TASK INSTRUCTIONS -> Go through the data below. Pull out every line that has the word "predictions".

[Stored records]
Start of Block
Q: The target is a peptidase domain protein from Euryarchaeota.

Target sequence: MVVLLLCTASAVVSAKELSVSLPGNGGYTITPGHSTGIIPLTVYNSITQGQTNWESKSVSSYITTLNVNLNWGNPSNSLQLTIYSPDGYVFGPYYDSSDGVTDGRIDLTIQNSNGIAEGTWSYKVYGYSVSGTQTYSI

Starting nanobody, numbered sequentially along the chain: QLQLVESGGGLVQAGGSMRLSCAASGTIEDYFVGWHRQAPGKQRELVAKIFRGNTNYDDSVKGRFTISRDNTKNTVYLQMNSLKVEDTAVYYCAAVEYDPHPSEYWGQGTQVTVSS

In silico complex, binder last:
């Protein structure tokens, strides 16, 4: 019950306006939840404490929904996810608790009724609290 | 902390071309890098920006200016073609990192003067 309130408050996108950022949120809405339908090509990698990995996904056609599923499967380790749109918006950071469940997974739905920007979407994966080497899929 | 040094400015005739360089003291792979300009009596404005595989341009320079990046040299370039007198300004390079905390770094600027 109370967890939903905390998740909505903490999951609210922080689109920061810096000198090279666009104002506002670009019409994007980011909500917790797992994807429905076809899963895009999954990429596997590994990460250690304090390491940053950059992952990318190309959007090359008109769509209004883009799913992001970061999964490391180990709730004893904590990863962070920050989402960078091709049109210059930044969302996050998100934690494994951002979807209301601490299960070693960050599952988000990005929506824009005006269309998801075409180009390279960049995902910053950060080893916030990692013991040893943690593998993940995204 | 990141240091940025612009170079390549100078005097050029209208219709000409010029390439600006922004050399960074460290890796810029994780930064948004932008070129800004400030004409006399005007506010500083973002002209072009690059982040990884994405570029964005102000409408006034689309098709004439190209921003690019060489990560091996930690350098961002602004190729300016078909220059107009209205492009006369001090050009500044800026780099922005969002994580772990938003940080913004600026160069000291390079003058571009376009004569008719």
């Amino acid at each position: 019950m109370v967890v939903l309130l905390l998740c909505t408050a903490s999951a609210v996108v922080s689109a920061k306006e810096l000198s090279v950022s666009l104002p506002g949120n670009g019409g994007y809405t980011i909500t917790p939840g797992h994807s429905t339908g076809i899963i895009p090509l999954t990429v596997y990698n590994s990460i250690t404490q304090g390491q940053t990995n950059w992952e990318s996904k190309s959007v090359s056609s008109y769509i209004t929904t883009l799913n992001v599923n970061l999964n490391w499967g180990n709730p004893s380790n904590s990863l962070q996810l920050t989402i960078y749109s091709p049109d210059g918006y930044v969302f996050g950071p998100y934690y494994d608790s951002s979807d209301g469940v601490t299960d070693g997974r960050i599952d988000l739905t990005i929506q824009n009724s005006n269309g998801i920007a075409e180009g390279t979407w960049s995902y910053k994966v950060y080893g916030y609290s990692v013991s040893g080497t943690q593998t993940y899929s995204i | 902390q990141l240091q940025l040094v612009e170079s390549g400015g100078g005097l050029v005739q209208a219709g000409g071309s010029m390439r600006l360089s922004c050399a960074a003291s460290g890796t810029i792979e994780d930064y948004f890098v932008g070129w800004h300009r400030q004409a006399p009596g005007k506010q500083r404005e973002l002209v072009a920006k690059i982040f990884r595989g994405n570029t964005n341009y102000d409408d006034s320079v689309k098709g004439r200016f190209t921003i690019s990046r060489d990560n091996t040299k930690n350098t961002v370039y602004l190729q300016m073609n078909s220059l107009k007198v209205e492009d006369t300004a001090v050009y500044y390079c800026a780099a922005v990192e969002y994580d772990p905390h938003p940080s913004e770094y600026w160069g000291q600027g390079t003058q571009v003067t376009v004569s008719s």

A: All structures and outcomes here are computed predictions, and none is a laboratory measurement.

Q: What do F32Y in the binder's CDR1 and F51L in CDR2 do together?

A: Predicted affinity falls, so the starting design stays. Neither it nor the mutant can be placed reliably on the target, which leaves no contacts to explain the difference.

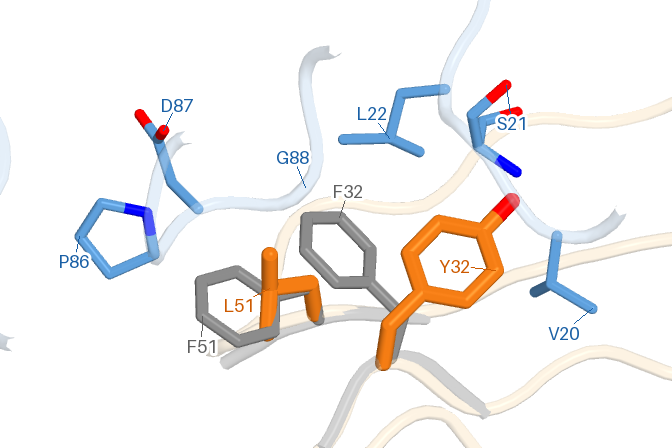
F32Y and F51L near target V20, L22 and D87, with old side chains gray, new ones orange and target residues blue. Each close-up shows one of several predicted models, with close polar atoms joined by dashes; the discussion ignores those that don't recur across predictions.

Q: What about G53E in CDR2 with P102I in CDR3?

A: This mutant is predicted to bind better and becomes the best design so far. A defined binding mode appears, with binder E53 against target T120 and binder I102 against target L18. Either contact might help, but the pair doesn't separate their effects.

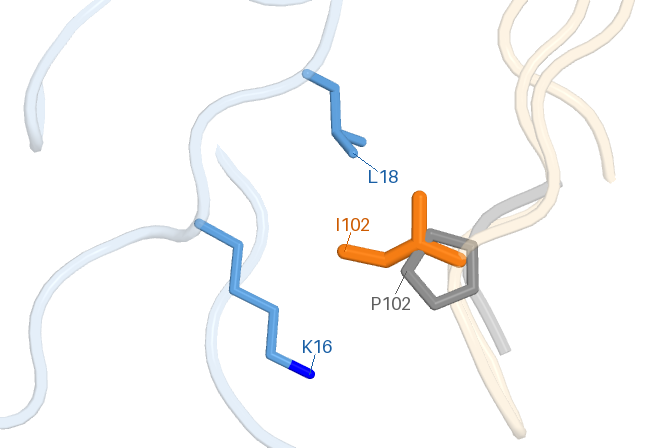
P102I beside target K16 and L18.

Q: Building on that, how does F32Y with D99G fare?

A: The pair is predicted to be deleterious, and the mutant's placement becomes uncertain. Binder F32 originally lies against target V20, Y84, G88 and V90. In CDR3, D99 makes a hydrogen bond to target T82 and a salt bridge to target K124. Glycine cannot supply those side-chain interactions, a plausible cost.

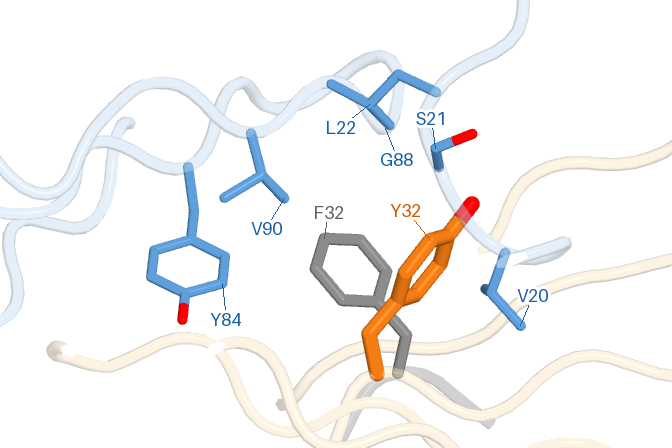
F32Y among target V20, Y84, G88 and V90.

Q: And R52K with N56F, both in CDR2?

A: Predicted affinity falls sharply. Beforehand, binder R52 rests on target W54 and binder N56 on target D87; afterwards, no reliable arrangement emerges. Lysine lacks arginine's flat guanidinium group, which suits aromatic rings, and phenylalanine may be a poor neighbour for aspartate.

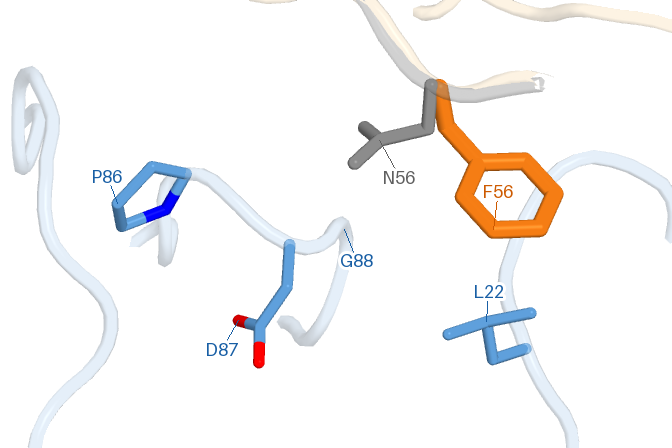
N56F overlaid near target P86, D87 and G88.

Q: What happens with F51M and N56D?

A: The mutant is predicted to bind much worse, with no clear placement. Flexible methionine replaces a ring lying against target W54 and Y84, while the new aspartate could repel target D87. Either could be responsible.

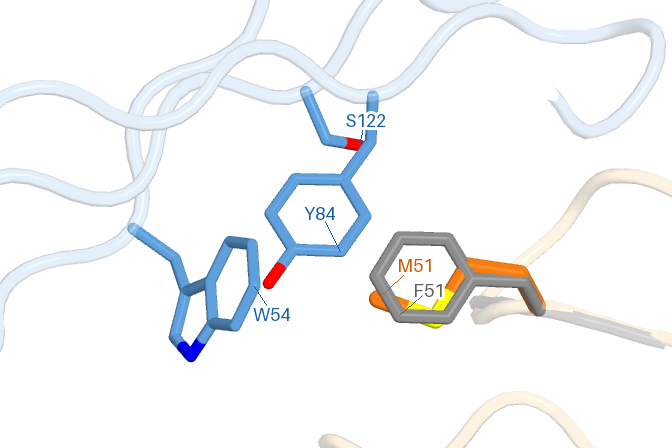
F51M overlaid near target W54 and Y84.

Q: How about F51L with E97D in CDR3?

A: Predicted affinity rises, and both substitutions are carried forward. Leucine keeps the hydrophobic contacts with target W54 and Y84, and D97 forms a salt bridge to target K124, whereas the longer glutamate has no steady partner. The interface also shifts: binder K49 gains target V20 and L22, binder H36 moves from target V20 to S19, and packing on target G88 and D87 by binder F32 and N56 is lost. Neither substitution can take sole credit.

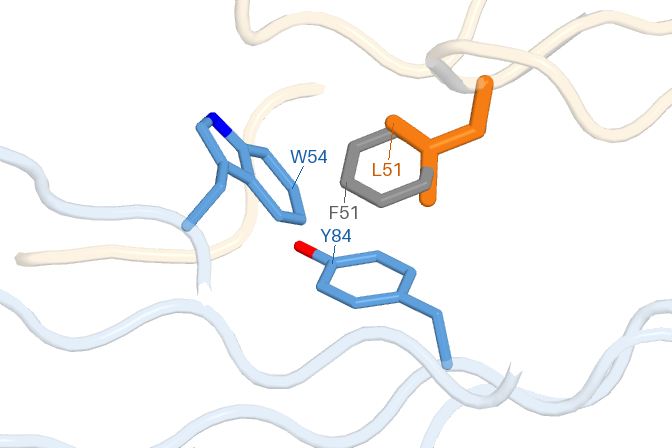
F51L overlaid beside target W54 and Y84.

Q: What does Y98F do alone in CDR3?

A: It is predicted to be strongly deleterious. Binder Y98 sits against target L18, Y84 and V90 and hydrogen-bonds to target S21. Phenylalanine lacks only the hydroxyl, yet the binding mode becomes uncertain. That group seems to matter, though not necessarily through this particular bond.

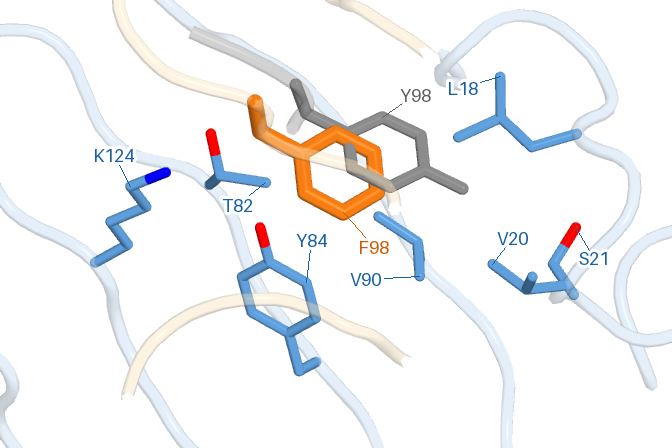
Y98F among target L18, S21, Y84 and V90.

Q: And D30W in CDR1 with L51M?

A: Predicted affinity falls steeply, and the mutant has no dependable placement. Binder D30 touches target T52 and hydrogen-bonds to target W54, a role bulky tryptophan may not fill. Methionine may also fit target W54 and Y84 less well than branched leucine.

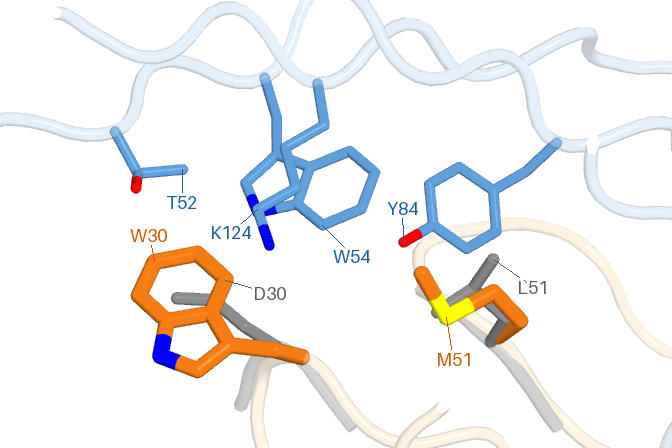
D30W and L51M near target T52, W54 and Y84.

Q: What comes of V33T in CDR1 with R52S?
End of Block
SOLVED PROBLEM ->
A: All structures and outcomes here are computed predictions, and none is a laboratory measurement.
F32Y and F51L near target V20, L22 and D87, with old side chains gray, new ones orange and target residues blue. Each close-up shows one of several predicted models, with close polar atoms joined by dashes; the discussion ignores those that don't recur across predictions.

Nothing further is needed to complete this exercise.